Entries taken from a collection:
========

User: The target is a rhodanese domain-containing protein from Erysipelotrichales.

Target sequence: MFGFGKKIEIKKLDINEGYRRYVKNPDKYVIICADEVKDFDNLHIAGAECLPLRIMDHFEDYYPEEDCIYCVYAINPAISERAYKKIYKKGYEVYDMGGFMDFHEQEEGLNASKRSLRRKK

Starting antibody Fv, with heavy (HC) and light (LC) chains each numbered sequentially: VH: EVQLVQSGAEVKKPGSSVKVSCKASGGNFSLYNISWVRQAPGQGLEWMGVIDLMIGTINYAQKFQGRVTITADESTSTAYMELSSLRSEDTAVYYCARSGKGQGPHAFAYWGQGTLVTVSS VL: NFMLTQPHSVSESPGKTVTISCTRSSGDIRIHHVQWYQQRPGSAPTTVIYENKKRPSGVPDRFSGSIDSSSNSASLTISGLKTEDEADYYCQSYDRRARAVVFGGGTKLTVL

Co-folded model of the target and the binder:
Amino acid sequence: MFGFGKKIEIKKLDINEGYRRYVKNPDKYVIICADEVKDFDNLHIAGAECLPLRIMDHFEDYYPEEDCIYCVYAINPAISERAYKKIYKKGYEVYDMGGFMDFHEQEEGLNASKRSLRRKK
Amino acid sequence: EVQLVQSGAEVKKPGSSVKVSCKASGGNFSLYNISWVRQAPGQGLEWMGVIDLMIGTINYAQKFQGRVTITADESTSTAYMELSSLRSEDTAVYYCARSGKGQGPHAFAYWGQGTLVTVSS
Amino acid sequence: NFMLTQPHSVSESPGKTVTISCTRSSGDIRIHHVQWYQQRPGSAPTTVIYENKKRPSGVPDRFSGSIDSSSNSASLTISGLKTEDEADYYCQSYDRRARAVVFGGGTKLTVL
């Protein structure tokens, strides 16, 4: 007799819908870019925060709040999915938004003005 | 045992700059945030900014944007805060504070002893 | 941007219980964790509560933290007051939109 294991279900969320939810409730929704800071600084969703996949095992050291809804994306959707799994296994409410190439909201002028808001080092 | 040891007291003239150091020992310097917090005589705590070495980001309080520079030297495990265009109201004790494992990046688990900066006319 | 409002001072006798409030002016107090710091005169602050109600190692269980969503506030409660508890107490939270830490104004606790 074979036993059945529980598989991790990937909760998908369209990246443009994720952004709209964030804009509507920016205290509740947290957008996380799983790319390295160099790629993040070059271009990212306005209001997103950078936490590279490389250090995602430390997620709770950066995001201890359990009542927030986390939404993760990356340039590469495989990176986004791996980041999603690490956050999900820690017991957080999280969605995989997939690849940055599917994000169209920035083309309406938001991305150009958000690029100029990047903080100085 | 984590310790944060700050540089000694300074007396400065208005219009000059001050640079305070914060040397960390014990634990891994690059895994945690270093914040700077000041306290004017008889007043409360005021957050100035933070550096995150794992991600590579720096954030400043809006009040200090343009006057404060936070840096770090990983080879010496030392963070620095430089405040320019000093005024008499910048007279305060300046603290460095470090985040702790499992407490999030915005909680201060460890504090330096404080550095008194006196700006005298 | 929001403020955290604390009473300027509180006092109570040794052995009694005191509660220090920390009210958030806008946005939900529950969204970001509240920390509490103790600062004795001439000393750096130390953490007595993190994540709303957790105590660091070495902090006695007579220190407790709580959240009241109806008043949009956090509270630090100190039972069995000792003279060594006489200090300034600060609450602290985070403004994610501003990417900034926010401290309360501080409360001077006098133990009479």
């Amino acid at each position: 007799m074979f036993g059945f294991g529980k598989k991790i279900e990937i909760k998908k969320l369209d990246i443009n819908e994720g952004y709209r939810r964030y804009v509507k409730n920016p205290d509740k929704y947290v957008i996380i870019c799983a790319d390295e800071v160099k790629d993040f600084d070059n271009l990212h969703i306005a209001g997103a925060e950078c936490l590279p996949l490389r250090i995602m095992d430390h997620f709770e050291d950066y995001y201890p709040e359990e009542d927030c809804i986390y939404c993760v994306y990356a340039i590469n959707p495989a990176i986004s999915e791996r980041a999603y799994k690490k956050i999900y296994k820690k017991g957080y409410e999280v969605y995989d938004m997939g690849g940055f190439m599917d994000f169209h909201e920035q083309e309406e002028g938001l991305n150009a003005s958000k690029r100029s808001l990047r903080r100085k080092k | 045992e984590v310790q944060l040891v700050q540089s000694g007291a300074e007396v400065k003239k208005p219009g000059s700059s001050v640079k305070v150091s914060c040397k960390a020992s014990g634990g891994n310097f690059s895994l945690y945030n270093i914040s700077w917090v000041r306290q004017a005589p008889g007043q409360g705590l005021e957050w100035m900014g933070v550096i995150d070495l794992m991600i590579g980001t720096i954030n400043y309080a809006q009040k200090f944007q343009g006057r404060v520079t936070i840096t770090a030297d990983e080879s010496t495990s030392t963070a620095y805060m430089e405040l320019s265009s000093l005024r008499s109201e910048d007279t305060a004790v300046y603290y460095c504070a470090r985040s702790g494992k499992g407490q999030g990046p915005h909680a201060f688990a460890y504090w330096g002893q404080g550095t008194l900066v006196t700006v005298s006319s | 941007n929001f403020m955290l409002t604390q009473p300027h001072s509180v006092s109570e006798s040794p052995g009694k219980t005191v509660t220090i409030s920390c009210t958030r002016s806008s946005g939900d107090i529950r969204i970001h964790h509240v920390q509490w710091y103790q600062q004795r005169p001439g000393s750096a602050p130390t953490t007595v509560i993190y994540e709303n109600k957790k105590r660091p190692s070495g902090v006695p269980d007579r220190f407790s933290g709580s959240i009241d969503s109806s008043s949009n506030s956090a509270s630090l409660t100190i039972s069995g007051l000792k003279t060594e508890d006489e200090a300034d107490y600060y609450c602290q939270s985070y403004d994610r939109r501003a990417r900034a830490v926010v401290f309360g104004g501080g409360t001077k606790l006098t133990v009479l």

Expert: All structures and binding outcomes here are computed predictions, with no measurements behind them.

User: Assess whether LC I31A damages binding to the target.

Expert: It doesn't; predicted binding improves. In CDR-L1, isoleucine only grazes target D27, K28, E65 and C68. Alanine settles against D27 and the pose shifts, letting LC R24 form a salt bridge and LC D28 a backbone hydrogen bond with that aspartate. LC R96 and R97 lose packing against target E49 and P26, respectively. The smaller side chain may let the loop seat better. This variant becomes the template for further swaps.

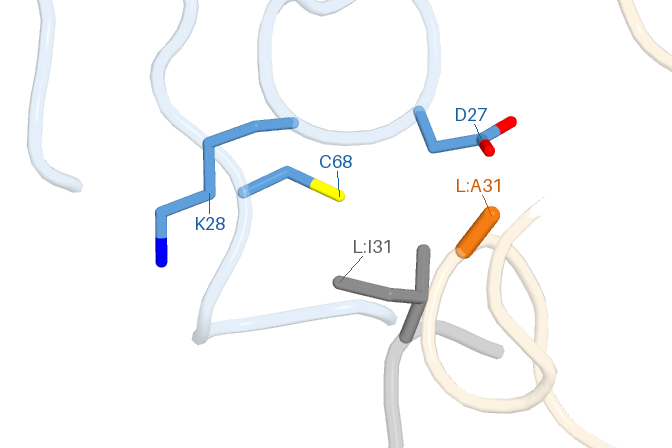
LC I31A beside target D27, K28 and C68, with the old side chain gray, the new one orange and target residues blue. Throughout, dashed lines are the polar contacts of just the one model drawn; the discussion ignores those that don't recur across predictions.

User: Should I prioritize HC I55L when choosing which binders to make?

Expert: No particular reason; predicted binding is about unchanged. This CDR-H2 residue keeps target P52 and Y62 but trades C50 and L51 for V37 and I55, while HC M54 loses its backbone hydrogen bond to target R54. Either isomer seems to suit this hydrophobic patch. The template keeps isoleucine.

========

Gather and copy every line of the data in which the string "sequence" is found.

Target sequence: MFGFGKKIEIKKLDINEGYRRYVKNPDKYVIICADEVKDFDNLHIAGAECLPLRIMDHFEDYYPEEDCIYCVYAINPAISERAYKKIYKKGYEVYDMGGFMDFHEQEEGLNASKRSLRRKK
Amino acid sequence: MFGFGKKIEIKKLDINEGYRRYVKNPDKYVIICADEVKDFDNLHIAGAECLPLRIMDHFEDYYPEEDCIYCVYAINPAISERAYKKIYKKGYEVYDMGGFMDFHEQEEGLNASKRSLRRKK
Amino acid sequence: EVQLVQSGAEVKKPGSSVKVSCKASGGNFSLYNISWVRQAPGQGLEWMGVIDLMIGTINYAQKFQGRVTITADESTSTAYMELSSLRSEDTAVYYCARSGKGQGPHAFAYWGQGTLVTVSS
Amino acid sequence: NFMLTQPHSVSESPGKTVTISCTRSSGDIRIHHVQWYQQRPGSAPTTVIYENKKRPSGVPDRFSGSIDSSSNSASLTISGLKTEDEADYYCQSYDRRARAVVFGGGTKLTVL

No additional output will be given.